What causes cryptocurrency to crash? This is a question that is on the minds of many, especially when observing the rise, fall, and rise of the value of Bitcoin, Ethereum, and others.
Cryptocurrency shares many things in common with more traditional investments, and while some may prefer to think about crypto as being very separate from that world it’s a mistake to dismiss the similarities. Especially where volatility is concerned.
In May 2022, Coinbase lost half its value in a week. The Coinbase slump amounts to more than $400 million in net losses in the first quarter of 2022 alone. This is a company that made an initial public offering more than a year prior at more than $400 per share. At the time of the Coinbase slump, those shares fell as low as just over $50 per.

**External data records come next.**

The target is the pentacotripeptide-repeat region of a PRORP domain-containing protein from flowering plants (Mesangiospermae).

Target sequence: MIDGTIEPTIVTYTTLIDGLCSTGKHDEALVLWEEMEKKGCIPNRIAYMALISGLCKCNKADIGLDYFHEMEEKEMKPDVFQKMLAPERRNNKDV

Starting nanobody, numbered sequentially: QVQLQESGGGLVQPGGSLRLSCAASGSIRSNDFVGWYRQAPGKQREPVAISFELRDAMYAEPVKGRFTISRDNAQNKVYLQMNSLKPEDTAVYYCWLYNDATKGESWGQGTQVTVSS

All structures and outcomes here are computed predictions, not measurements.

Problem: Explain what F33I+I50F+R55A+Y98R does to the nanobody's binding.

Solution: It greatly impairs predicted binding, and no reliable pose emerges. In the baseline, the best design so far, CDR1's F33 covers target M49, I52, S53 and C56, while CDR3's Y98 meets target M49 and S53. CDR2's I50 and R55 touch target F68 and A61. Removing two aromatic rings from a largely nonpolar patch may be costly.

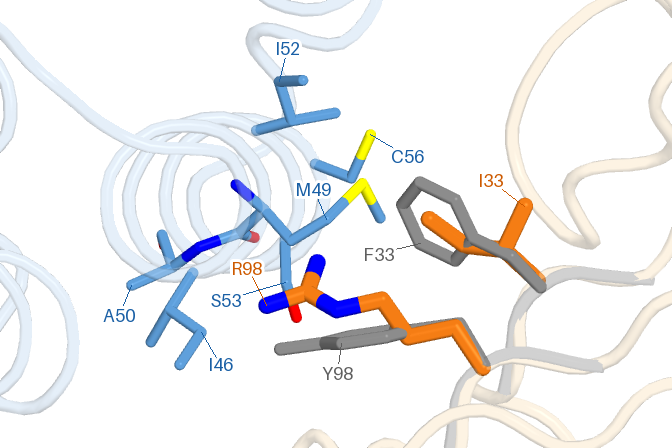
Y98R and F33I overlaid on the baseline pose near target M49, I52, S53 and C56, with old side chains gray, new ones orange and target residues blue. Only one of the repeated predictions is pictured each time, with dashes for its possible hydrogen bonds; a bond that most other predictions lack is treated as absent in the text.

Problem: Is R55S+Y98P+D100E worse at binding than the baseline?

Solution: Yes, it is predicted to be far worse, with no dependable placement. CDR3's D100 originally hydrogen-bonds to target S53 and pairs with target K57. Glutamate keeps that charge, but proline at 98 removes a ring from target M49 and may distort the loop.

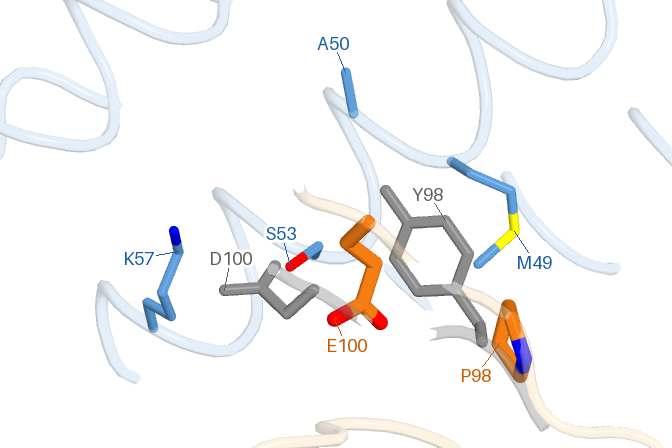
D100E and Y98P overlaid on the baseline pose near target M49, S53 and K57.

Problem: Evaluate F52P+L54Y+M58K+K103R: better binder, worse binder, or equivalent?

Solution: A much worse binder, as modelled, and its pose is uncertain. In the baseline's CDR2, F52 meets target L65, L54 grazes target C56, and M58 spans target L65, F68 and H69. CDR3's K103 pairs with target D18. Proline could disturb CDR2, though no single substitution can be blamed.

Another example; Bitcoin dropped below $30,000 in May, with trading volumes tapering and the value of this cryptocurrency at roughly half of what it was listed for in the fall of 2021. No matter how many HODLers are out there, it’s tough to argue with numbers like these and some wary investors may be liquidating crypto holdings in favor of more safe-haven opportunities.
But why is it happening?
All investments are affected by the larger economic space they’re in. When there’s an economic slump, the whole of the financial industry may potentially be affected. Just because Bitcoin and Ethereum are decentralized, that does not protect these investments from sell-offs, investor panic, and other common features of the traditional financial world.
At the time of the two crashes reported above, the larger world of finance was experiencing its own share of volatility. And that’s a major force to be reckoned with no matter how many HODL investors want you to stay the course. What kinds of factors were at work?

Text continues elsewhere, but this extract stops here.